Из-за заносов на дорогах машины с топливом застряли в пути. Эта была плохая новость. В тот день вертолеты МЧС так и не взлетели, а большая часть экипажей провела светлое время суток за игрой в домино. На длинном столе, за которым сидели пилоты, штурманы и механики, стояло множество кружек с чаем, были разложены бутерброды и расставлены банки с тушенкой. Целый день игроки стучали костяшками, громко шутили, смеялись и курили так, что все пепельницы были заполнены до краев. Сизый дым клубился по комнате, и, когда в комнату вбежал штурман Гриша, его первыми словами были:
— Ого, здесь хоть топор вешай… — и сразу без перехода. — Петрович, самолет нашли!

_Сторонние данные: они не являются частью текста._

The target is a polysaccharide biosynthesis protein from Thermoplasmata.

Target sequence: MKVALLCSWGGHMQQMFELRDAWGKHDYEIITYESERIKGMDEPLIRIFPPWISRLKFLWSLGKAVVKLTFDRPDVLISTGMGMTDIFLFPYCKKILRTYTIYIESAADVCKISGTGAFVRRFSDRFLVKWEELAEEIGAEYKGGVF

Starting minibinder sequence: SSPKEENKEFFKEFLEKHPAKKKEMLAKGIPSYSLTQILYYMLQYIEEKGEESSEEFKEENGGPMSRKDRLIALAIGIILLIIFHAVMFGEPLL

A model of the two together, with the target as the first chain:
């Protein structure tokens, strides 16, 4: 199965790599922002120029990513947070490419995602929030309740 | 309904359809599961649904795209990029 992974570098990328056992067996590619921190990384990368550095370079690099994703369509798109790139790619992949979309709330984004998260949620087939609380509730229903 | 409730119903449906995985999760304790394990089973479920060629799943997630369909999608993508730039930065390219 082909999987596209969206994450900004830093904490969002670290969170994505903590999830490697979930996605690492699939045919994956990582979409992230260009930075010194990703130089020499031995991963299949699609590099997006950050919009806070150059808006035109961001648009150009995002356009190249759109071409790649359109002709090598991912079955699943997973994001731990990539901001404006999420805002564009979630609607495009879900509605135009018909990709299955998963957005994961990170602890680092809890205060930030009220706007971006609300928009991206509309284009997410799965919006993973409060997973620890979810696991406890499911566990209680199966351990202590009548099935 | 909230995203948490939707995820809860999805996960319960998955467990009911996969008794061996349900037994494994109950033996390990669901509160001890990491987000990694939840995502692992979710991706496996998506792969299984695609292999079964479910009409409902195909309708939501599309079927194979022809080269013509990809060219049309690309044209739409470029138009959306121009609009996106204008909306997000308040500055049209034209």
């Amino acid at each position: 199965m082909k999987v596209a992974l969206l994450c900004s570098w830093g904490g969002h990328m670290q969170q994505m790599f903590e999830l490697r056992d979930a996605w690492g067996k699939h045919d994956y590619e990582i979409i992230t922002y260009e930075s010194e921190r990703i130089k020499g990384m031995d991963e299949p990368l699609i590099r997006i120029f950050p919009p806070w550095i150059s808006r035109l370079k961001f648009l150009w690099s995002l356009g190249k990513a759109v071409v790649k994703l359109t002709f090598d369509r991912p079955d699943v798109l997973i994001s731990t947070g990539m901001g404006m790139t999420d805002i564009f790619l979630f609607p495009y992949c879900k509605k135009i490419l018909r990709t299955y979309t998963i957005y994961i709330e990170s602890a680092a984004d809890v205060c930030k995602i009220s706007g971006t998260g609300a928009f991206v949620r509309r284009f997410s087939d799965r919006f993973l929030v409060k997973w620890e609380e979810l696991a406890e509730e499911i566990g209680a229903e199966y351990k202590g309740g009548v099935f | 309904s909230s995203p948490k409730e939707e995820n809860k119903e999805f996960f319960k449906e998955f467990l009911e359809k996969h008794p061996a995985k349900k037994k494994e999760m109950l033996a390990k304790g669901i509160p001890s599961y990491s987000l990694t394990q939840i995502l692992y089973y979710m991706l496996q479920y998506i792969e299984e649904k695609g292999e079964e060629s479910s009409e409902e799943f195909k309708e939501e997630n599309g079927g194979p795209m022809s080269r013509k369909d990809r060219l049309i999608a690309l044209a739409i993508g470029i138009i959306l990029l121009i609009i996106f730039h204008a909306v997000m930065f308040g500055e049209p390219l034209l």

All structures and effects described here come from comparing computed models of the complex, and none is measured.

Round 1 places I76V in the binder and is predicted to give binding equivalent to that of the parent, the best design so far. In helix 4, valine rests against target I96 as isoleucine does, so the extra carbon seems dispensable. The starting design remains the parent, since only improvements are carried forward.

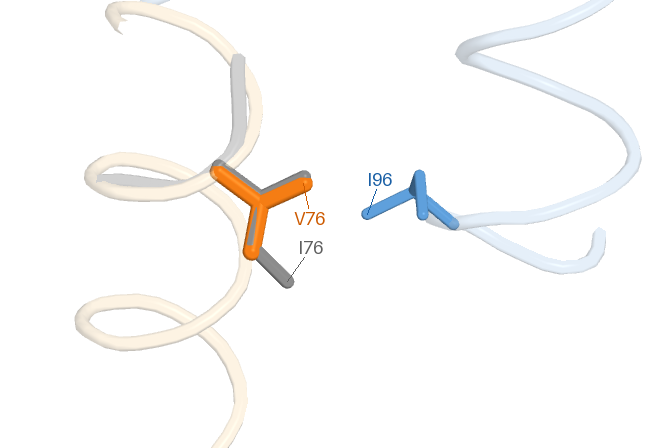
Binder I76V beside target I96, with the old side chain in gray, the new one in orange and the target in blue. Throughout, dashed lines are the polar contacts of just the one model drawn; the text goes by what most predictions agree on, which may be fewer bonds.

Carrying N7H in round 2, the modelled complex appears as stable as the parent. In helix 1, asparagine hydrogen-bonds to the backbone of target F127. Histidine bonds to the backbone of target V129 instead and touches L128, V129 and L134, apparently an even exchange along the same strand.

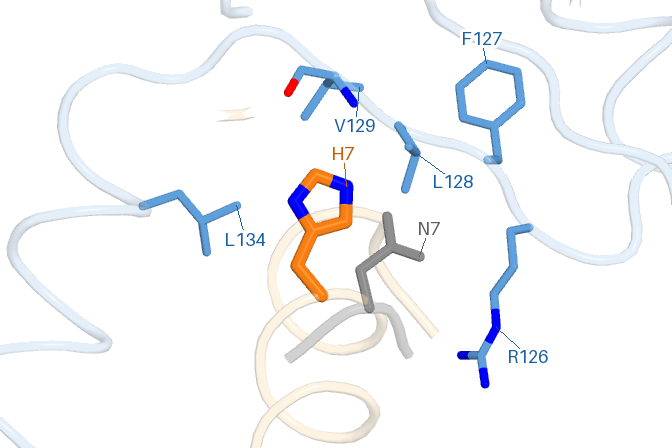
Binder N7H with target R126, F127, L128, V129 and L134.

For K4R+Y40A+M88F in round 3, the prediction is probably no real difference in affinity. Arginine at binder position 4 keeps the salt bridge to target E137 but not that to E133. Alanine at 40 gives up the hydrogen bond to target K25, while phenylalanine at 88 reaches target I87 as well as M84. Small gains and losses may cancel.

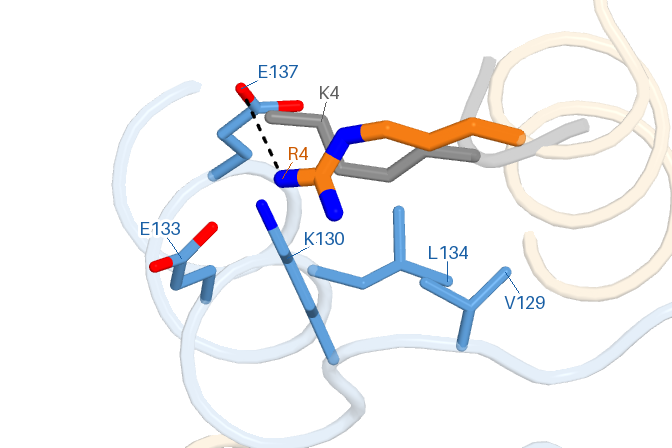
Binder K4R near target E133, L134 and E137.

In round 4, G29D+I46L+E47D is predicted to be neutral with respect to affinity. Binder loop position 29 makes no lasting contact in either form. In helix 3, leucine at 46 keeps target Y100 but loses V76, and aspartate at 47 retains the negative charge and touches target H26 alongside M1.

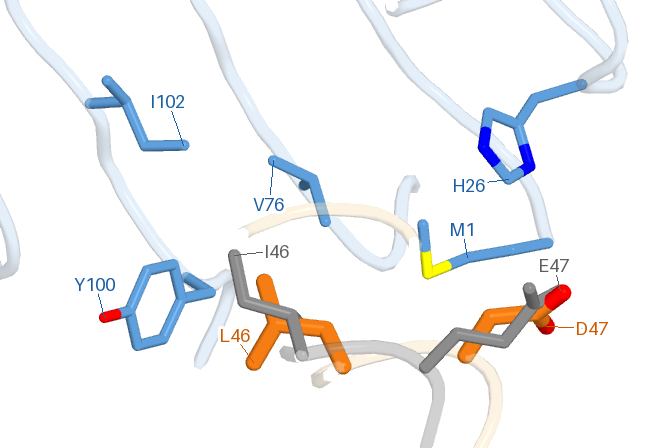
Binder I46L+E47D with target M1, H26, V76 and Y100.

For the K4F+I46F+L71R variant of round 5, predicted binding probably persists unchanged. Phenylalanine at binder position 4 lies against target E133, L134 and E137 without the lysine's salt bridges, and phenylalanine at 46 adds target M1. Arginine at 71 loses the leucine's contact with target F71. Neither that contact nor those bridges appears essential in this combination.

В комнате сразу стало тихо.
— И ты представляешь, Петрович, — продолжал Гриша в полной тишине, — неподалеку от того места, где я, кажется, видел тот самый отблеск!.. Я же говорил: не померещилось мне…
— Карта у тебя с собой? — спросил командир 316-й.
Штурман удовлетворительно кивнул и стал вытаскивать сложенную вчетверо трехверстку из меховых унт.
— Здесь, — сказал штурман. — Около этой речки. Ну-ка, ну-ка, как она у нас называется, ага… Анда.